セラピー犬がいると、犬が好きな他の患者さんも近くに来てくださいます。
難聴のために会話でのコミュニケーションは難しいですが、セラピストが会話を補うことで意思疎通ができていました。
そうして、他の患者さんと一緒に過ごす時間を増やすことにもつなげることができました。
Nさんの集団行動
Nさんの病状が落ち着いてきたので、集団活動にも参加するようになってきました。
ですが、難聴があるので集団活動を理解するのが難しいため、セラピストがすぐ近くで言葉を補って活動を補助しました。
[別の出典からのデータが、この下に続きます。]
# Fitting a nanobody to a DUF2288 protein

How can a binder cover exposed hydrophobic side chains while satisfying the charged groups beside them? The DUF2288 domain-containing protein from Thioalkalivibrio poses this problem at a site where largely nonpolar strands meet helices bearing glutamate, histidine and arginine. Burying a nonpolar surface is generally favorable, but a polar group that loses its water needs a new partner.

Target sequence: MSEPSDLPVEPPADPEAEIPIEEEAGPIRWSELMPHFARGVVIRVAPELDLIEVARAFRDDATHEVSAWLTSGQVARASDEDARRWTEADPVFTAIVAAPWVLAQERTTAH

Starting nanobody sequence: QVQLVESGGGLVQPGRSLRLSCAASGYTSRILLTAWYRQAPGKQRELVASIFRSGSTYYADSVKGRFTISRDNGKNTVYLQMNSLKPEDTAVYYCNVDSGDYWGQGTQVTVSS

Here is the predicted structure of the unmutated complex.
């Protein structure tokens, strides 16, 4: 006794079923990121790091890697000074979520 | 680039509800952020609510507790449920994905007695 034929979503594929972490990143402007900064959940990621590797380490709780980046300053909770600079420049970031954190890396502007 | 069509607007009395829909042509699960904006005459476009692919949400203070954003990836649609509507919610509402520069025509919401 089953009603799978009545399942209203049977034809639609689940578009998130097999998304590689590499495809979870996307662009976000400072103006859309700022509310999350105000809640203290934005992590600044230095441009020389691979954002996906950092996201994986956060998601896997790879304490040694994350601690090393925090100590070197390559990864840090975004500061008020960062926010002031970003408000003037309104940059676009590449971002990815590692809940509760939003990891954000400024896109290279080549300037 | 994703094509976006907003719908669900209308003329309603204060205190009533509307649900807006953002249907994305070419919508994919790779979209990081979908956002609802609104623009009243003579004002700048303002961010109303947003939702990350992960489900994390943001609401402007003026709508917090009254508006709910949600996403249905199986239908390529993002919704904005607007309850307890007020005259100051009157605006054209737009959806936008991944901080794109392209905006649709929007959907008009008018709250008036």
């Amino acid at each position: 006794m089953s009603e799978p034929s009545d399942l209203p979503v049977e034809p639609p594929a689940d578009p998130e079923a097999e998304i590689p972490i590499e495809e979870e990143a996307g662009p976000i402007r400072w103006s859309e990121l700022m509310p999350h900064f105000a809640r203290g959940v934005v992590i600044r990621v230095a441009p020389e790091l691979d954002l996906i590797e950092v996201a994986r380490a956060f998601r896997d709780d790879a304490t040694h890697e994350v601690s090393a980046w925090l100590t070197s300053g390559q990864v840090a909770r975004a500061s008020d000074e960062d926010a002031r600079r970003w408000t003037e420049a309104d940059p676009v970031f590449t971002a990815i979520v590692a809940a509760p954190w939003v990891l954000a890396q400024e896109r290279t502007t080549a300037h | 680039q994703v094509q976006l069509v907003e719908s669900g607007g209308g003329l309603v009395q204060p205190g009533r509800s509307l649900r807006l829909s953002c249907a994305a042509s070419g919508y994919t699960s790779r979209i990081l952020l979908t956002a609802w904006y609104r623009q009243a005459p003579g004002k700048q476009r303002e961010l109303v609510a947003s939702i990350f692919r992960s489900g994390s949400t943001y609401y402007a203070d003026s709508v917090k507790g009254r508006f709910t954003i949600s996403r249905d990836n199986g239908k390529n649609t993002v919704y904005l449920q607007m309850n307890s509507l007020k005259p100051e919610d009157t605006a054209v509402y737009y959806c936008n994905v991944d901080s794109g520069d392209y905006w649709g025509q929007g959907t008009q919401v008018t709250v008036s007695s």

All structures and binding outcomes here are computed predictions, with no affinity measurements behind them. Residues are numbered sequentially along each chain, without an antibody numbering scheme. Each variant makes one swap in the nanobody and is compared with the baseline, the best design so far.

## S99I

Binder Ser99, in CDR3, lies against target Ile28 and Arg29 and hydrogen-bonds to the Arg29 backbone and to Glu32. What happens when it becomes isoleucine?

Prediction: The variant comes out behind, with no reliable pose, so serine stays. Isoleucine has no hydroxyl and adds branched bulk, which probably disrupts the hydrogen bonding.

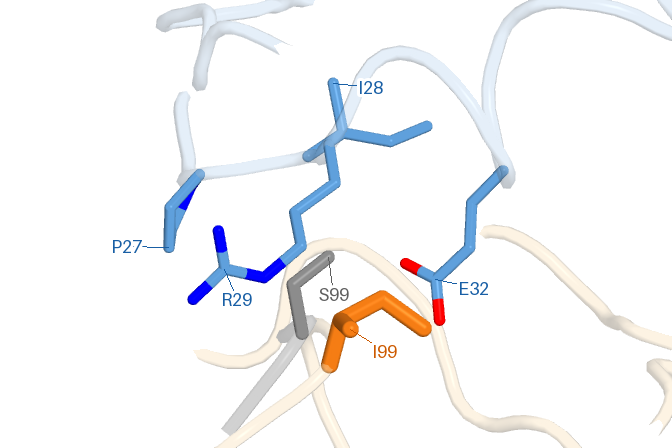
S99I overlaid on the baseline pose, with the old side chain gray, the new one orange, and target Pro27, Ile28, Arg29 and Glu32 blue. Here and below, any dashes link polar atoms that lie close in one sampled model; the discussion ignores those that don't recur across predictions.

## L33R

そうすることで集団活動に集中して最後まで参加することができるようになりました。
一度流れを理解してしまえば、そこまでフォローを必要とせず、Nさんは自然と参加できるようになりました。
以前のように怒りっぽいNさんの姿は、ほとんど見られなくなりました。
難聴のため、自発的に周囲とのコミュニケーションは控えているようでしたが、そのせいで精神的に不安定になることはなくなりました。
交流後期

最初はセラピー犬に恐怖心を抱いていたNさんですが、慣れてしまえば自ら膝の上にセラピー犬を招くようになりました。
元々猫を飼育しており、膝の上に動物がいることには慣れていたので、セラピー犬が大丈夫であることが分かれば、全く問題ありませんでした。
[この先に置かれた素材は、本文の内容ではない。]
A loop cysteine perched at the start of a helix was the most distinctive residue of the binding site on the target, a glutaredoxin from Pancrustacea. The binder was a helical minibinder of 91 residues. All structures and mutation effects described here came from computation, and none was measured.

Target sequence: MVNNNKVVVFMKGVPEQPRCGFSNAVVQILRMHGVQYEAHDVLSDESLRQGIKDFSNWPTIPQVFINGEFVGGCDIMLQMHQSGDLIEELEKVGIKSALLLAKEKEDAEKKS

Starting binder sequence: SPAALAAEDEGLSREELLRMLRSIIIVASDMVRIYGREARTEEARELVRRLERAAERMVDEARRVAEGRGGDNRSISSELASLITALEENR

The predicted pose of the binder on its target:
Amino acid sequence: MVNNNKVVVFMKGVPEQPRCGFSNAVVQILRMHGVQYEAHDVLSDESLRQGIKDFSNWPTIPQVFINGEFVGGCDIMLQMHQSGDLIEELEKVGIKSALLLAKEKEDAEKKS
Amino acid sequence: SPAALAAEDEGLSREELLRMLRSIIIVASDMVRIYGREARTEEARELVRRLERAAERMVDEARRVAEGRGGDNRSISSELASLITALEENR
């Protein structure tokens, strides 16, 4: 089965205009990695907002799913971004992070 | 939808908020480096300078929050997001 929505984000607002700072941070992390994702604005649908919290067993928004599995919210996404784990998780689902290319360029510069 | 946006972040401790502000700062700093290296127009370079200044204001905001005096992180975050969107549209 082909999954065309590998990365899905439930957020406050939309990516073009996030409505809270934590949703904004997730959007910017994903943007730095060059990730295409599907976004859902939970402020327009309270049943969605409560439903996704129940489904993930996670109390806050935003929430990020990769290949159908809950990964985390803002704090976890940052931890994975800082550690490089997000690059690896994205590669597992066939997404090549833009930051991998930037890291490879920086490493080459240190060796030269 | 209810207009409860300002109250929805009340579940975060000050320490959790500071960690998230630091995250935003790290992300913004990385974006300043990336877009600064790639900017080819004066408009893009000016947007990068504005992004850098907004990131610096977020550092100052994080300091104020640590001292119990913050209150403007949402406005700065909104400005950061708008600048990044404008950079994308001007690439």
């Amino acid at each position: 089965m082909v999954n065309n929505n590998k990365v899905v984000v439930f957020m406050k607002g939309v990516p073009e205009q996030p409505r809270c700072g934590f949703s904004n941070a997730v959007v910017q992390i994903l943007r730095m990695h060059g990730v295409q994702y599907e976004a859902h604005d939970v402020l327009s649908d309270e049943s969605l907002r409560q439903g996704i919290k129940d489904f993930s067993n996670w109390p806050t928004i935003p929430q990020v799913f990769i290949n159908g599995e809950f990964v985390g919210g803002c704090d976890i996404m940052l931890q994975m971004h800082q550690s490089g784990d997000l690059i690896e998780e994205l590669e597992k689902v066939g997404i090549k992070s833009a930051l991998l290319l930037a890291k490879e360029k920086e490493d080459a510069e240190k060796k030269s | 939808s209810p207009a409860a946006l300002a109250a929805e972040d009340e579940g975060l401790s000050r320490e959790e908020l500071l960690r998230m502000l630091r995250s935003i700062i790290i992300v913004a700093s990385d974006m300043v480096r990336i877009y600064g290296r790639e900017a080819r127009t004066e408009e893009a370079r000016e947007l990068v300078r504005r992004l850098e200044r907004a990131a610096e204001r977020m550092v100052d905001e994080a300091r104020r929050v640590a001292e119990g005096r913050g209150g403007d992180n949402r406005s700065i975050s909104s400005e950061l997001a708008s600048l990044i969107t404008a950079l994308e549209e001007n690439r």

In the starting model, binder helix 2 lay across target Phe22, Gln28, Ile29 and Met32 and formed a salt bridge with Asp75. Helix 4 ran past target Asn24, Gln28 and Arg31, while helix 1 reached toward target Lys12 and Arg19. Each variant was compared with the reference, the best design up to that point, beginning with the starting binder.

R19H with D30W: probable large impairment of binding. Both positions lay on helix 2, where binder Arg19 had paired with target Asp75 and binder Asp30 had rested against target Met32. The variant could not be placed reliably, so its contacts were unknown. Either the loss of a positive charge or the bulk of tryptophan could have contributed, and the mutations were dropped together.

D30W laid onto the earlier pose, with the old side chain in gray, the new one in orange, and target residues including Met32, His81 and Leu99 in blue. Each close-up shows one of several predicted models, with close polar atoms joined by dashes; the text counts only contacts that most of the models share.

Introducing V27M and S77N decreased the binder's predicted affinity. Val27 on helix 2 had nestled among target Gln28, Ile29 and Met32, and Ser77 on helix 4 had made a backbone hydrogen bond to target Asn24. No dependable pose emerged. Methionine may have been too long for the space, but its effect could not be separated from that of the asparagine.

1番小柄なセラピー犬で慣れてからは、他の種類の犬であっても拒否なく受け入れられるようになっていました。
そして、よく笑うようになりました。これが1番大きな変化かもしれません。
Nさんは、セラピー犬を連れていくと、毎回すぐに膝の上に招いていましたが、これはセラピストへの配慮もあったように感じます。
「ずっとセラピー犬を抱っこしたままでは重いだろうから、座っている自分が抱っこしてあげる」という、Nさんの優しい気持ちの表れなのではないかと思います。
今回紹介したドッグセラピー⑭の症例も、前回のドッグセラピー⑬と同じように、日常的にドッグセラピーを行えたからこそ得られた結果なのではないかと思います。
月に1度の定期訪問などの形であれば、より多くの方のところにドッグセラピーの楽しみを届けることができます。
その活動も大切にしつつ、日常的に治療として実施するドッグセラピーも、どんどん増えていくと良いですね。
さいごに

ドッグセラピー体験談⑭では、病気の影響で怒りっぽくなってしまい、そのせいで周囲とコミュニケーションをとれず孤立してしまったNさんへのドッグセラピーについて紹介しました。
この症例では、対象者とドッグセラピストが信頼関係を構築してから、対象者とセラピー犬の交流が始まるパターンを紹介しました。
必ずしも対象者とセラピー犬の交流から始まるとは限らず、状況によっては後からセラピー犬を導入する方がうまくいくこともあります。
きちんとした方法が定められていないドッグセラピーは、難しさもありますが、工夫次第で大きな広がりをもつ自由度の高い活動でもあります。
これらの手法が確立されていくと、ドッグセラピーの活動が公に認められるのではないかと期待しています。